Printed from: http://www.stfm.org/NewsJournals/EducationColumns/Nov2012
November 2012 Education Column

Working With Medical School Colleagues

By Kathleen D. Brooks, MD, MBA, MPA, Rural Physician Associate Program, University of Minnesota Medical School

Family medicine faculty are typically key teachers in undergraduate medical education courses, including clinical history taking, physician diagnosis, family medicine clerkships, primary care integrated curricula, and elective clerkships. Medical school academic deans and curriculum committees charge individual faculty to assume leadership roles in developing curricula, implementing and operating courses and clerkships, assessing students, and performing program evaluation. As family physicians step into these educational leadership roles, it is important to develop a clear view of the curricular system for your school.

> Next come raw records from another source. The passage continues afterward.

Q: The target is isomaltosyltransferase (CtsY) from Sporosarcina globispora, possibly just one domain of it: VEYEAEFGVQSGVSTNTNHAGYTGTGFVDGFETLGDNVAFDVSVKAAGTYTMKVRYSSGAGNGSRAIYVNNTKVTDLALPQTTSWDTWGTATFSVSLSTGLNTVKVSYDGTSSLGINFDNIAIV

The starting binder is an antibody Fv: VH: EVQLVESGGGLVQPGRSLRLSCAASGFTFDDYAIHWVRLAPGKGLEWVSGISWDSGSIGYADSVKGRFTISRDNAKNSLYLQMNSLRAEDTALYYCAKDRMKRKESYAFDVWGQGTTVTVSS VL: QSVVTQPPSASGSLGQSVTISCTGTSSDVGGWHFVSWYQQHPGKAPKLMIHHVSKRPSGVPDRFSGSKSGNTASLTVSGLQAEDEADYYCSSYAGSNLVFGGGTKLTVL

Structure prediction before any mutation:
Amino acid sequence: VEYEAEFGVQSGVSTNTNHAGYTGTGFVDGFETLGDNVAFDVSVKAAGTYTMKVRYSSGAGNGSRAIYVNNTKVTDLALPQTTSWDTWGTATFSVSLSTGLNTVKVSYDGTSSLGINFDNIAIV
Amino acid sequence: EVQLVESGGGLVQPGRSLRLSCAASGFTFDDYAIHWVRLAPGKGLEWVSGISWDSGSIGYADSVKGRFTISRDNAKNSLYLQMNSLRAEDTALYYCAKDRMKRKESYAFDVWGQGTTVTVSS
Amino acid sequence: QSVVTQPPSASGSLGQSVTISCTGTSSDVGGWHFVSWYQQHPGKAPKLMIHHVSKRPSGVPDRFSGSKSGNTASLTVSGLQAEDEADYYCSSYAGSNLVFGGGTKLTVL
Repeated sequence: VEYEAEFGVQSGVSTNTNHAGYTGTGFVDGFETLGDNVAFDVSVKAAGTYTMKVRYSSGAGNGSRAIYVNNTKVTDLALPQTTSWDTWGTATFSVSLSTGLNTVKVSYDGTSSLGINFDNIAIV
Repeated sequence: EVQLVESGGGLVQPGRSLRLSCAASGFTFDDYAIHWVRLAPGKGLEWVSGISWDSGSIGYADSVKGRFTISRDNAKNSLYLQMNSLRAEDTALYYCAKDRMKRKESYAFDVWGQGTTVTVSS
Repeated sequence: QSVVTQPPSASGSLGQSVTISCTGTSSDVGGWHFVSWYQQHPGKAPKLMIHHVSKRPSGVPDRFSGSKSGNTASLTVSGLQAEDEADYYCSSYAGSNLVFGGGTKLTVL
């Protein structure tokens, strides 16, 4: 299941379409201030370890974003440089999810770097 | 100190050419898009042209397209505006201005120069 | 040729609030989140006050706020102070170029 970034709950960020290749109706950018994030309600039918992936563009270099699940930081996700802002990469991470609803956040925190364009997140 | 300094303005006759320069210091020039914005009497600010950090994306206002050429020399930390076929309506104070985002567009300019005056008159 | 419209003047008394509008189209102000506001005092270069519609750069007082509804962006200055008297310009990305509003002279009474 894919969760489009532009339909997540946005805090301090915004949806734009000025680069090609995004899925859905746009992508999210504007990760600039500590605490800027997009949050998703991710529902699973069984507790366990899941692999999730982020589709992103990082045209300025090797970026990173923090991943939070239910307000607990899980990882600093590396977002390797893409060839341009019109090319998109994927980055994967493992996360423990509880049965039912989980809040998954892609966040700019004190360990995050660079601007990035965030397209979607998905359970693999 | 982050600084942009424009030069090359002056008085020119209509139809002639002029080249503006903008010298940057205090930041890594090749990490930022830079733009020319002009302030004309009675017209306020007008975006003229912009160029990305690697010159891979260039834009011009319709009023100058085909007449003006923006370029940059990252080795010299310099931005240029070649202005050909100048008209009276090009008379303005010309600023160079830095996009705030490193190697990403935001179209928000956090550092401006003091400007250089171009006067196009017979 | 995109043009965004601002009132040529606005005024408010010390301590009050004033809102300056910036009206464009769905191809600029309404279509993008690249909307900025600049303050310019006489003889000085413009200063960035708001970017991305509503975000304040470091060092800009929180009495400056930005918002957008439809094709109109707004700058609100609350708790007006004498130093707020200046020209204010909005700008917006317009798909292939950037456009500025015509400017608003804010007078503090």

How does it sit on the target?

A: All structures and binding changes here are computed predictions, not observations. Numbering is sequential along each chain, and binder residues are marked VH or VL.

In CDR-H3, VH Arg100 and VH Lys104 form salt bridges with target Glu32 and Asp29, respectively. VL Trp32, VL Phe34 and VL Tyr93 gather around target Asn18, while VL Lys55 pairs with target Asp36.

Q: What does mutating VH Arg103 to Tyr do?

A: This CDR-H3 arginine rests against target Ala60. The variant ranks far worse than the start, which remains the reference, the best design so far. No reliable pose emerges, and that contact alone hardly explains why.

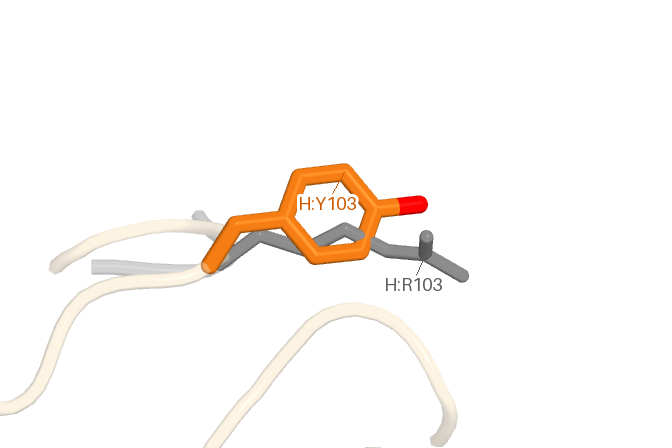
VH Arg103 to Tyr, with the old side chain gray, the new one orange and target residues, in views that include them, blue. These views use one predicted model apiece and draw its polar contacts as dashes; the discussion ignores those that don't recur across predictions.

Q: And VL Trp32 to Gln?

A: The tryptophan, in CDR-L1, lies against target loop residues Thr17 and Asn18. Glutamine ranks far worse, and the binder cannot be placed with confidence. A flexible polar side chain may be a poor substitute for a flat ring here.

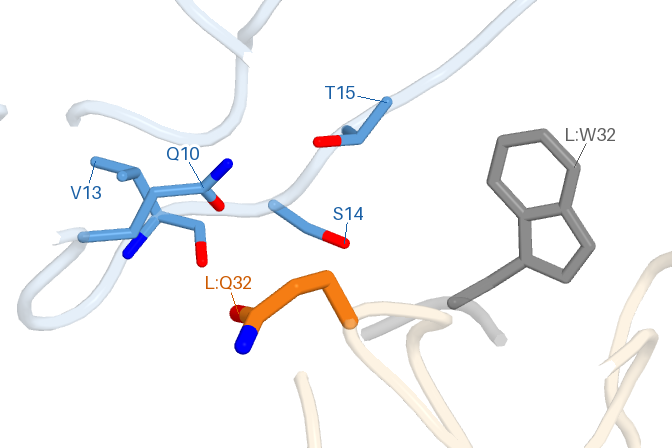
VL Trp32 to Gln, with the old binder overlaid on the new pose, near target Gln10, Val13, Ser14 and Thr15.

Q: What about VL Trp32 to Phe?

The Liaison Committee on Medical Education (LCME) sets educational standards that each medical education program leading to the MD degree must address to achieve and maintain accreditation in the United States and Canada. One of the key areas of focus involves curriculum management, and the LCME standard ED 33 outlines this: "There must be integrated institutional responsibility in a medical education program for the overall design, management, and evaluation of a coherent and coordinated curriculum."1

What does this mean for a family medicine clerkship director? This can vary from school to school in terms of amount of autonomy versus oversight in clerkship management. As new faculty assume such educational leadership roles, it is important to survey your institution's landscape to understand such expectations. As you develop your curriculum, how much autonomy do you have? If you wish to change your curriculum within your clerkship, do you need to present such changes to others to obtain approval? If you change your grading structure, do you need approval from others in the medical education office or a committee? What committees direct your work and review your course evaluations? How much input do you have into the program evaluation of your course? What is the role of departmental chairs in establishing the curriculum? Who decides the length of your clerkship and its placement in the curriculum? All of these questions are vital for a new clerkship director to address to successfully direct a clerkship and to strategically engage in the overall management of the curriculum.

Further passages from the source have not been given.